■ **EXCERPTED DATA**:
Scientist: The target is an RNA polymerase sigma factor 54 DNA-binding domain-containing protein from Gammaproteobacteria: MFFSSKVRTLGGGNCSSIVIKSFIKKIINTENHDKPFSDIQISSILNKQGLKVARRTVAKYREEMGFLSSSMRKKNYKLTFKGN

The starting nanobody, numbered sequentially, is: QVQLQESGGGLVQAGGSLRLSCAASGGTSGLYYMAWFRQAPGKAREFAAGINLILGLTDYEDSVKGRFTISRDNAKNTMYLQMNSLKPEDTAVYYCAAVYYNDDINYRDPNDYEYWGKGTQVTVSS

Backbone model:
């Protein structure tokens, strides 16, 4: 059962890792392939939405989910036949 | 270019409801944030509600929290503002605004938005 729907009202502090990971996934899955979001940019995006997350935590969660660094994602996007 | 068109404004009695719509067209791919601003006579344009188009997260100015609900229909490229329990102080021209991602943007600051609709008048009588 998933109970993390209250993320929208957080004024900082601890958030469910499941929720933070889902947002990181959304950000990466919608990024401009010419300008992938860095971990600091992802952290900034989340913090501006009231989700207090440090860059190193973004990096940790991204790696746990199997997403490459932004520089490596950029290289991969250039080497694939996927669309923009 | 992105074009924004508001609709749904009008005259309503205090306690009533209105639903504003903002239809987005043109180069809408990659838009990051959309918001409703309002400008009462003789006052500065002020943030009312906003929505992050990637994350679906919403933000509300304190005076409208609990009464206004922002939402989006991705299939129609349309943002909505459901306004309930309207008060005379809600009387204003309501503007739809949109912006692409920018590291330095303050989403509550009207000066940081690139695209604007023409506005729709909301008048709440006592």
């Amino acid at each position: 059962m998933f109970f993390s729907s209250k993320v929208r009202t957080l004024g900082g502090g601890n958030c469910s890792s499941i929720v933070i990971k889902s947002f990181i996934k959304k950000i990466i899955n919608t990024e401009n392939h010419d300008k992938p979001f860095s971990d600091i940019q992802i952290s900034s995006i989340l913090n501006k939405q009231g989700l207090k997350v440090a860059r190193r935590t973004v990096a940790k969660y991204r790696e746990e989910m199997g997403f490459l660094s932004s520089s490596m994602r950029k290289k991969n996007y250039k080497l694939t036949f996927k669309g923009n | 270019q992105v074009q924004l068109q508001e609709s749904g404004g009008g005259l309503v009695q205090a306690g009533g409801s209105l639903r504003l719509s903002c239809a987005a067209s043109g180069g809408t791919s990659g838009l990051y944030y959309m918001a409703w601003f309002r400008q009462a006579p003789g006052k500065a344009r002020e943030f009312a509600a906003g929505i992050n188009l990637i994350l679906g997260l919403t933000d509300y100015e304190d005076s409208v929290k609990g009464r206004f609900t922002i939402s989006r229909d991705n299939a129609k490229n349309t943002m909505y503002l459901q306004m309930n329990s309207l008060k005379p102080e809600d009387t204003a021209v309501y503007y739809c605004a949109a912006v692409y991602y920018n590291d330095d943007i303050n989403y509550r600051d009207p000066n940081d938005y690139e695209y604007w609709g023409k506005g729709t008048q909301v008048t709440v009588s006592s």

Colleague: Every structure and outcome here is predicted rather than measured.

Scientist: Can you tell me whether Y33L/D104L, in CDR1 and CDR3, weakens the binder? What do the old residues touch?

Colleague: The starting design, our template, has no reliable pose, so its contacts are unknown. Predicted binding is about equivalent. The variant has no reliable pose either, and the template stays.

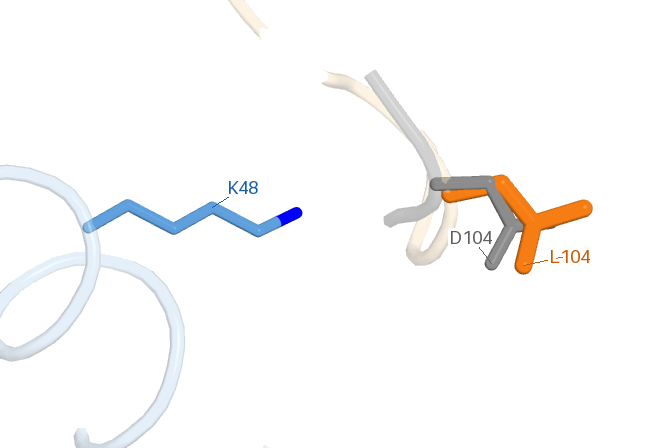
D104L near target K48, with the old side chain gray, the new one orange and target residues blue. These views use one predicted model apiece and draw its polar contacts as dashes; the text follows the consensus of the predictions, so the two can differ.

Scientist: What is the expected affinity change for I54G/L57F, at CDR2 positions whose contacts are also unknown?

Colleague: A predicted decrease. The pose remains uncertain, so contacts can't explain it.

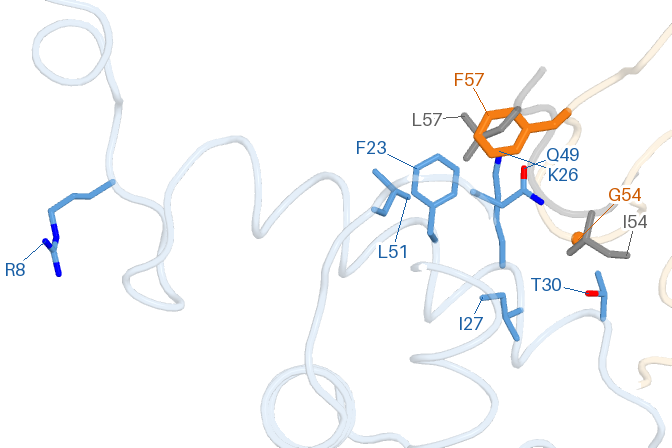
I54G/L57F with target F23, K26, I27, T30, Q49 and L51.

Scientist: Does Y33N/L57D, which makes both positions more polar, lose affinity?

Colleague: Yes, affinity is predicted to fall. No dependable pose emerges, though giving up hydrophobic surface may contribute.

■ **REQUIRED ACTION**:
In the entries above, every line from the line with "Scientist: Can you" to the line with "D104L near target" is to be printed exactly, with both ends included and pictures excluded.

■ **EXERCISE RESULT**:
Scientist: Can you tell me whether Y33L/D104L, in CDR1 and CDR3, weakens the binder? What do the old residues touch?

Colleague: The starting design, our template, has no reliable pose, so its contacts are unknown. Predicted binding is about equivalent. The variant has no reliable pose either, and the template stays.

D104L near target K48, with the old side chain gray, the new one orange and target residues blue. These views use one predicted model apiece and draw its polar contacts as dashes; the text follows the consensus of the predictions, so the two can differ.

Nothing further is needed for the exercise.